[Dataset records]
· · ·

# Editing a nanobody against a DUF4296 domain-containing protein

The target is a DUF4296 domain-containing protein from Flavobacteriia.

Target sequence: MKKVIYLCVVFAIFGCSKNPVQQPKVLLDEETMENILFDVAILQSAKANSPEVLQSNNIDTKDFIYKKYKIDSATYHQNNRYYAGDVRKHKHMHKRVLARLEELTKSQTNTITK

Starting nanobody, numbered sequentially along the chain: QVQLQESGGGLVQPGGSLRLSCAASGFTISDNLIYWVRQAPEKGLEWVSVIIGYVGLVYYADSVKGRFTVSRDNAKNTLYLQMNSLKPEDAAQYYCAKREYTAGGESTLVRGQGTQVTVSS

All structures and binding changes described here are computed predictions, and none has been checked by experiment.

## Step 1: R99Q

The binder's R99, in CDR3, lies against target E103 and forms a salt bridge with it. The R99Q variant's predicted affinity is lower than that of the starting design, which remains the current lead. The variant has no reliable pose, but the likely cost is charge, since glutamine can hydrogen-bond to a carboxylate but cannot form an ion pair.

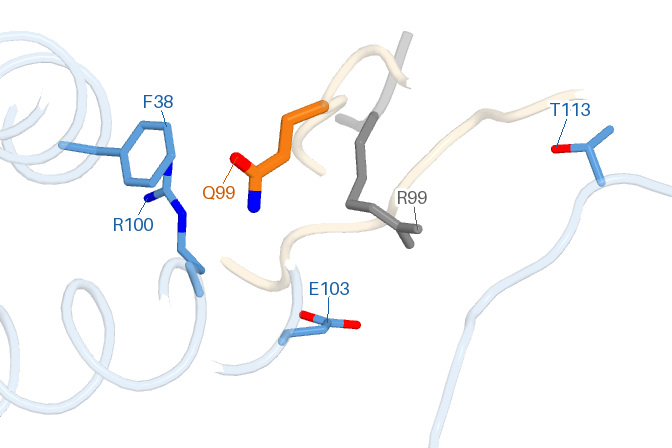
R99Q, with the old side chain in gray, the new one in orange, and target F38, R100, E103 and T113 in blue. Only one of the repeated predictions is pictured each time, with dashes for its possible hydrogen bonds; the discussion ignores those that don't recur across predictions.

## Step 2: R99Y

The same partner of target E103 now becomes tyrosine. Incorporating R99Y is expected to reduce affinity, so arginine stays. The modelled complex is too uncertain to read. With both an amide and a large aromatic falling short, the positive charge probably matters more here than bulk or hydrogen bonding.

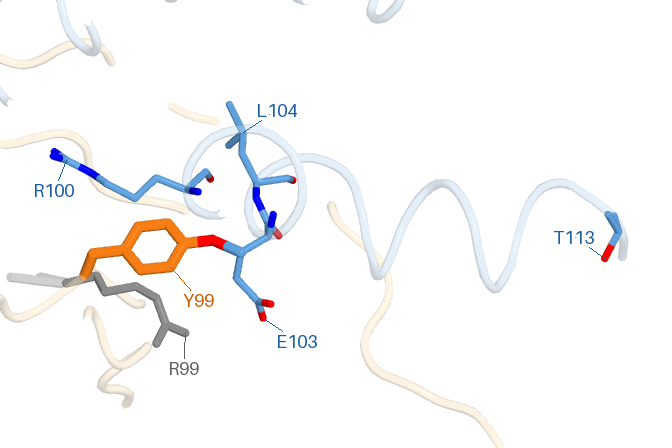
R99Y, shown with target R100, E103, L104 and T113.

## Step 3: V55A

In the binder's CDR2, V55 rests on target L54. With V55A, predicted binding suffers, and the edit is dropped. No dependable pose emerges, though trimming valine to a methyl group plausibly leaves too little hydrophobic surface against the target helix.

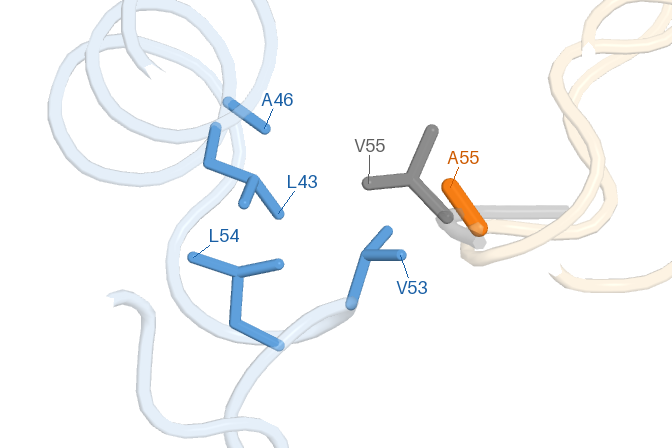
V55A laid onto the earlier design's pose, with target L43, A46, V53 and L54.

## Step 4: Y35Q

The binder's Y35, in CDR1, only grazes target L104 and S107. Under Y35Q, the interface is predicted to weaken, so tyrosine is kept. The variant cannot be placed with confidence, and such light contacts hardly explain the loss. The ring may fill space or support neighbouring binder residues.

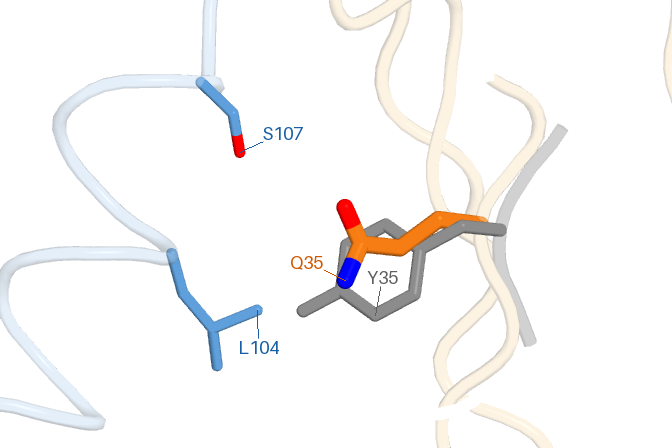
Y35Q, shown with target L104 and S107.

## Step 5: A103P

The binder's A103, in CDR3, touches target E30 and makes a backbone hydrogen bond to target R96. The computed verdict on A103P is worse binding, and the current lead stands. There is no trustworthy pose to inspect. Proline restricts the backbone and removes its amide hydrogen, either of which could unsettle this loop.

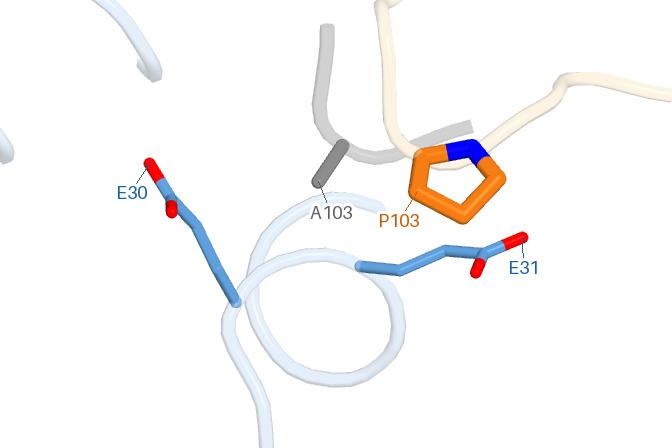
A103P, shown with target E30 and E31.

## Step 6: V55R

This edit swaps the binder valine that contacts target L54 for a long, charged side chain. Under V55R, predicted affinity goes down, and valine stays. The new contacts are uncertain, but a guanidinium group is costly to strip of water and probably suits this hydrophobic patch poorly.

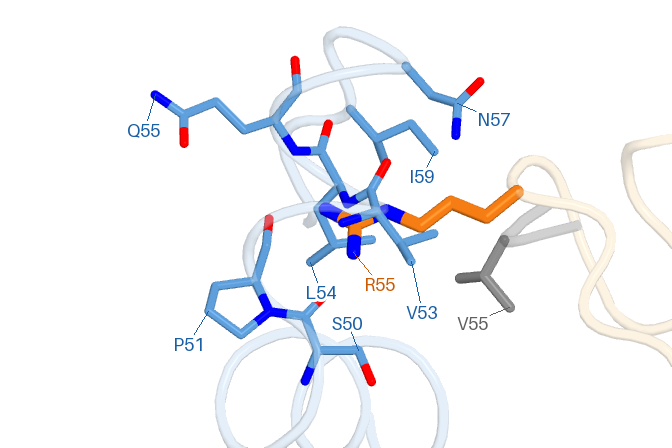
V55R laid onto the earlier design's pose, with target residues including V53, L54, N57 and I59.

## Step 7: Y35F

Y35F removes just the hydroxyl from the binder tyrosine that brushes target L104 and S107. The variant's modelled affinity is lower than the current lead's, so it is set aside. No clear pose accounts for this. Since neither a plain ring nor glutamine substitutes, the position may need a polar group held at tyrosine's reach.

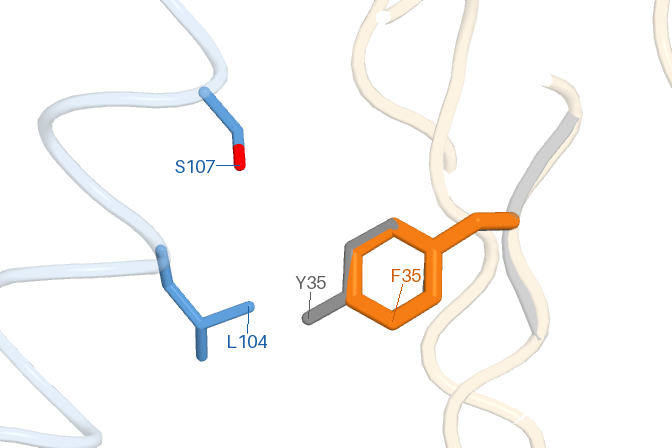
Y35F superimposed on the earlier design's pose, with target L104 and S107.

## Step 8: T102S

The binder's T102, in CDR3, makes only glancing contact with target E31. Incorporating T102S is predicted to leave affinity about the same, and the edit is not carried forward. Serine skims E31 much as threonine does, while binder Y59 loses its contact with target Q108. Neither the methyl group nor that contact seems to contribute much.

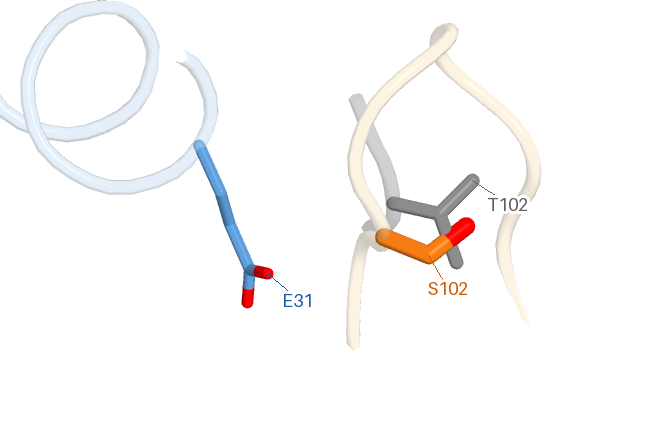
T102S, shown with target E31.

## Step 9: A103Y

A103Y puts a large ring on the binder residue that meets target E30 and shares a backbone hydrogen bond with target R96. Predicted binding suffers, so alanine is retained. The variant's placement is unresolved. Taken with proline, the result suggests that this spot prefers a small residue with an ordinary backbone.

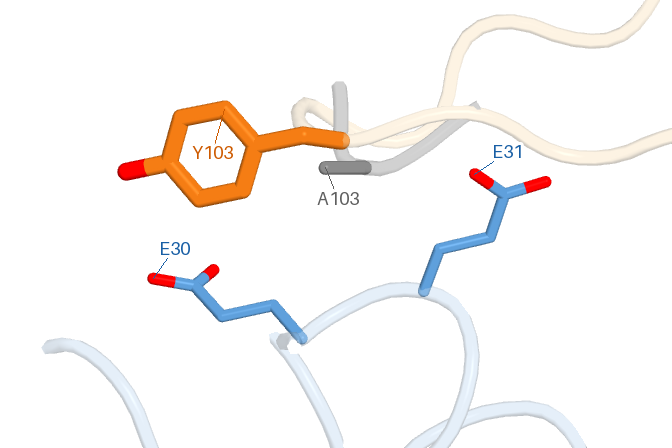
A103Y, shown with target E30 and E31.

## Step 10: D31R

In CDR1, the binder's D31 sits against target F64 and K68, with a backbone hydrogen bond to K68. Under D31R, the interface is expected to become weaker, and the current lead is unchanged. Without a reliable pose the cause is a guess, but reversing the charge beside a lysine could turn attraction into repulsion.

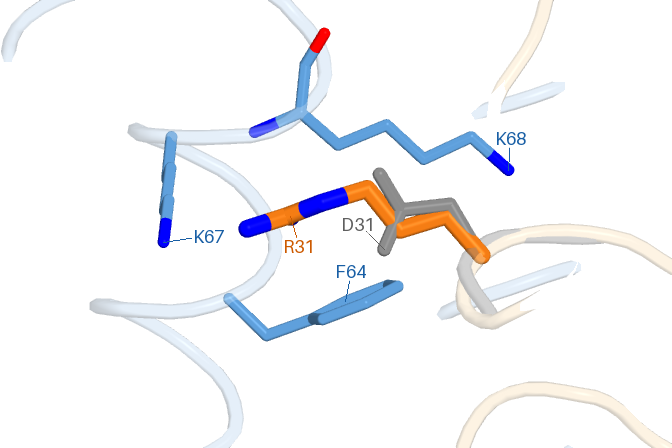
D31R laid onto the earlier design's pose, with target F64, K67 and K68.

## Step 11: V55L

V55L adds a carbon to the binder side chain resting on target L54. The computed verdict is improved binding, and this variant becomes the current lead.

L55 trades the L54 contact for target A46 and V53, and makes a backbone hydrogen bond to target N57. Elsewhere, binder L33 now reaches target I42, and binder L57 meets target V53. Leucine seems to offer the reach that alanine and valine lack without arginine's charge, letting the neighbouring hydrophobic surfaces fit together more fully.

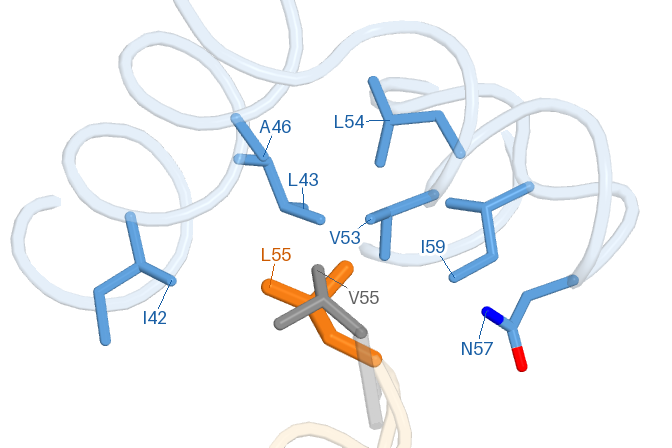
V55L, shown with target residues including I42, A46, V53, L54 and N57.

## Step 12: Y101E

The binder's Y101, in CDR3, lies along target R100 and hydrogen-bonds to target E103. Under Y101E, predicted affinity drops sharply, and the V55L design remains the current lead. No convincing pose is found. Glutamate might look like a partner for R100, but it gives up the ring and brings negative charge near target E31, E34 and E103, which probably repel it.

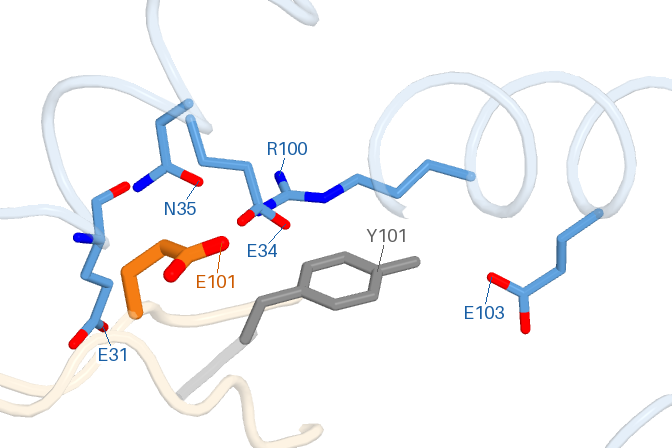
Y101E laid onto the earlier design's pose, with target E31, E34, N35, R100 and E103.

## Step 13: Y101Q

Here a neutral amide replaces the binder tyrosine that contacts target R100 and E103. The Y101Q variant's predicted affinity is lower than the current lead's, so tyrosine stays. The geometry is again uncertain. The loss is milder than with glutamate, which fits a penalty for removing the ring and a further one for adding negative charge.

· · ·

> _Exercise_: Report the count of lines in the entries that contain "stays". Nothing else should be given.

> _Response_: 3